In my last blog, I made the process for selecting a user and entity behavior analytics (UEBA) solution easy. Simply evaluate solutions along three axes - scalability, multi-dimensional analytics, and the integration between human and machine intelligence.
Guided by these considerations, Niara has designed a UEBA solution with a flexible architecture that delivers varying levels of machine assistance to complement analysts’ needs for behavioral analytics. As shown in Figure 1 below, Niara’s UEBA is built with 4 layers of abstraction – use case definition, feature selection, baseline profiling, and anomaly detection.
- Use Case Definition. The 1st layer defines a behavioral use case (e.g., suspicious access to critical servers) that generally requires local context.
- Feature Selection. The 2nd layer is about the selection of meaningful feature categories (e.g., time, data volume, counters, etc.,) for each use case. While feature selection is mostly a human driven effort, deep-learning algorithms (e.g., convolutional neural network) that can automatically extract discriminative features from a large volume of unlabeled training data can also be used.
- Baseline Profiling. The 3rd layer learns the “normal baseline” for each entity (i.e., user or host) for each use case along two dimensions of behavior: historical and peer-group. The former uses the entity’s own historical behavior while the latter uses common behaviors across a peer group, which can be flexibly defined (e.g. from Active Directory, user-provided input) or derived through self-learning. Niara also uses adaptive learning to incorporate analyst feedback into its behavioral models.
- Anomaly Detection. The 4th layer detects behavioral anomalies for each entity through the deviation from their baselines. This part is totally automated and machine driven. Given different dimensions and types of feature vectors selected in each behavior use case, Niara has built different unsupervised machine learning models with corresponding distance (i.e., deviation) calculations to automatically detect anomalies.

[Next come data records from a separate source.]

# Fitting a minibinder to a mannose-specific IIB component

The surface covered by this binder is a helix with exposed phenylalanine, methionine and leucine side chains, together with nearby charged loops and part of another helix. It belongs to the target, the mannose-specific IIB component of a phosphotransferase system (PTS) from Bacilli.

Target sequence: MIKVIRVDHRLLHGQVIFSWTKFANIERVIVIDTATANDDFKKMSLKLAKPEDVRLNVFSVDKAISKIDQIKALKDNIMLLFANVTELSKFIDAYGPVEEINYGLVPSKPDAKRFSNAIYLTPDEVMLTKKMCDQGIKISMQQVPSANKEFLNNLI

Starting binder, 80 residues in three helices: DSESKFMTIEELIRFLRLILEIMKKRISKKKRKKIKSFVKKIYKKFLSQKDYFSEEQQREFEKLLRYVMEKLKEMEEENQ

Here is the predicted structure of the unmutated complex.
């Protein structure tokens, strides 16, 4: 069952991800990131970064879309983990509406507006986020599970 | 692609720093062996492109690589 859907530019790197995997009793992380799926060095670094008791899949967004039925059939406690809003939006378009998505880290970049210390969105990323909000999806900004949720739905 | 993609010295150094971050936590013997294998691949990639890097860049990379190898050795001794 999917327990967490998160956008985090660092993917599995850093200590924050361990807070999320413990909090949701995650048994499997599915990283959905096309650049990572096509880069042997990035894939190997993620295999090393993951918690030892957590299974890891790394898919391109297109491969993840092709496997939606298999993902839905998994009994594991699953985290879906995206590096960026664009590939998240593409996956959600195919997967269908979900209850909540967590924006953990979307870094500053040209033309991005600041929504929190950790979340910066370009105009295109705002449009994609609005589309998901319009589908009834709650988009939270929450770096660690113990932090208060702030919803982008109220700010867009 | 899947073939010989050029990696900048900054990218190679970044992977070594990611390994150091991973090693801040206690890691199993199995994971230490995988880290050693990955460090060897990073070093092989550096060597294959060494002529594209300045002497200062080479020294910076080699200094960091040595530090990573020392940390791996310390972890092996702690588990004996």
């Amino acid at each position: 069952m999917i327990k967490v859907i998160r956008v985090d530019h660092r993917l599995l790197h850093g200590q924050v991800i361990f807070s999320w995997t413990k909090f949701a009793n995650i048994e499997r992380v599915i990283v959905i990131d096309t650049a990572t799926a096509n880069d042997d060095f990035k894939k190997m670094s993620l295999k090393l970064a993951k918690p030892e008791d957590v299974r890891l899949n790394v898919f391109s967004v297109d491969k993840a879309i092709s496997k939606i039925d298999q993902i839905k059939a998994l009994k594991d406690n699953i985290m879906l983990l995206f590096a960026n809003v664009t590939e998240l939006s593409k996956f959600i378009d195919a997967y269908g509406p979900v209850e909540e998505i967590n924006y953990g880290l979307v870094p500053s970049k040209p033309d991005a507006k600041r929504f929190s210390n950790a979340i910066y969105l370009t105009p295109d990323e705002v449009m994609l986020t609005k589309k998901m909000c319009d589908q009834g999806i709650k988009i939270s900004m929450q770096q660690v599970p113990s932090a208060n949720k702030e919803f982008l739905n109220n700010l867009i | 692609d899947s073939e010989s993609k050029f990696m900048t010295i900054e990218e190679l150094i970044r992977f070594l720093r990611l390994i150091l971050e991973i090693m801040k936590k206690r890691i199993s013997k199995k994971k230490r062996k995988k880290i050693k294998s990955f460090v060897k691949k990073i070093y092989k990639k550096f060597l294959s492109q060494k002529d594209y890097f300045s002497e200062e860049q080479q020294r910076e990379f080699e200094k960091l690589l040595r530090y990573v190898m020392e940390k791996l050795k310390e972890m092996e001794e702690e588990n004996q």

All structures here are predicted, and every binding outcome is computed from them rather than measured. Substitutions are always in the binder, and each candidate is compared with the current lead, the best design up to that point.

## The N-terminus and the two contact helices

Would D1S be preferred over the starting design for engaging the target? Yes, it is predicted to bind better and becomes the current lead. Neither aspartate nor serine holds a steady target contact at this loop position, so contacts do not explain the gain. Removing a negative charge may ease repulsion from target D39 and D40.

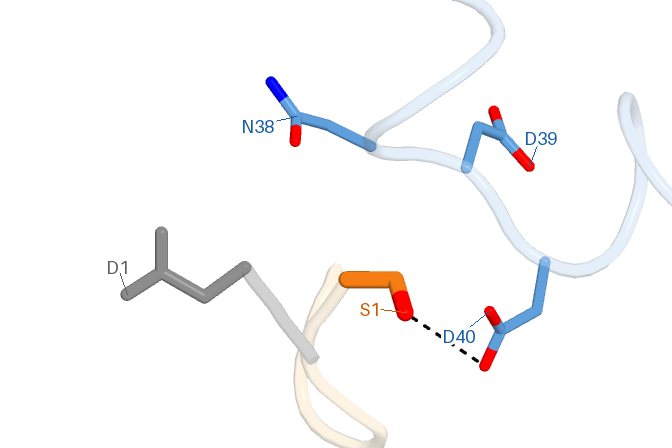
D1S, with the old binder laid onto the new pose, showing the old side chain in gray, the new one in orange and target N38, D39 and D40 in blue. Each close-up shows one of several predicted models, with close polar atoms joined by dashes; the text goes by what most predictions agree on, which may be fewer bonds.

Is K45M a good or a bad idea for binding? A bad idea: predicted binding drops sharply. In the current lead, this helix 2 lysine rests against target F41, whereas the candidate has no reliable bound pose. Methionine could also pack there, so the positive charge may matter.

Building a flexible behavioral analytics solution requires deliberate design choices and significant investment during product implementation. It’s well worth it as Niara’s analytics identify threats that evade other simplistic approaches. This payoff is enabled by three critical design choices.
As described above, we have abstracted and decoupled the use case layers (the 1st and 2nd layers), which are security context-driven, from the detection layers (the 3rd and 4th layers), which are machine learning-driven. In addition, we have done all of the heavy-lifting to pre-tune and self-tune these machine learning models, so that security analysts can start benefiting from the solution without a deep understanding of machine learning.
All four layers are built in a totally modularized fashion, so that security analysts – no matter whether they come with security or data science backgrounds – can always interact and influence the results of UEBA with their own expertise in order to improve its overall accuracy.
As explained in my last blog, a multi-dimensional UEBA solution that combines anomalous signals from different data sources can highly improve its effectiveness. Niara’s UEBA solution is built in a data-agnostic way. This means an analyst can add UEBA support for a new use case from existing or new data sources with some simple schema and use case-specific configurations.
If you compare these two different behavior use cases in the above pictures – suspicious access to critical servers (Figure 1) and suspicious access to buildings (Figure 2), you’ll find that the main difference between them is the data source, i.e., the first is from either server logs or network packets and the second is from badge reader logs. Except that, both use cases are monitoring the same temporal features (plus some other behavior specific features) and detecting similar behavioral anomalies.
Niara’s behavior analytics platform is built using a big data architecture, leveraging Apache Hadoop and Spark based technologies. For data persistence, we use a mix of NoSQL key-value, columnar, and time-series databases, to store a high-volume of both raw and derived data in the most efficient format for different analytics uses.
A hierarchical data processing approach enables us to break and embed different analytics requirements, e.g., feature extraction, aggregation, etc., into all stream and batch processing layers, thus minimizing the data read-write cost to achieve the best scalability.
In “The Five Characteristics of an Intelligence-Driven Security Operations Center”, Gartner’s Neil McDonald and Oliver Rochford make a central point about how they see the enterprise security operations center (SOC) evolving.
“Rather than seek full automation of all SOC activities, enterprises should seek ‘automatability’ — the capability of being automated as higher levels of confidence are achieved. Even then, analytics-driven, human-augmented security decision support systems will be used to provide the SOC analyst with the context of the recommended action, along with the details behind the verdict and recommended action.”
This is the foundation of Niara’s product vision. By designing a behavioral analytics solution that’s modular, data-agnostic and scalable, we enable organizations to achieve that “automatibility”.
Niara ships with a broad range of behavioral use cases, developed by our own security experts, leveraging the modular architecture. This enables organizations to get value from Niara immediately upon deployment. Analysts can also influence and improve the quality of behavior detections in many different ways as outlined in the blog. Plus they can also define their own behavior use cases, allowing them to extend Niara to fit their specific requirements.
With Niara, it’s not about replacing security analysts with automated systems (which is what resonated with Drew Conry-Murray of Packet Pushers who wrote this article about Niara). Rather, it’s about enabling organizations to make optimal use of scarce SOC resources.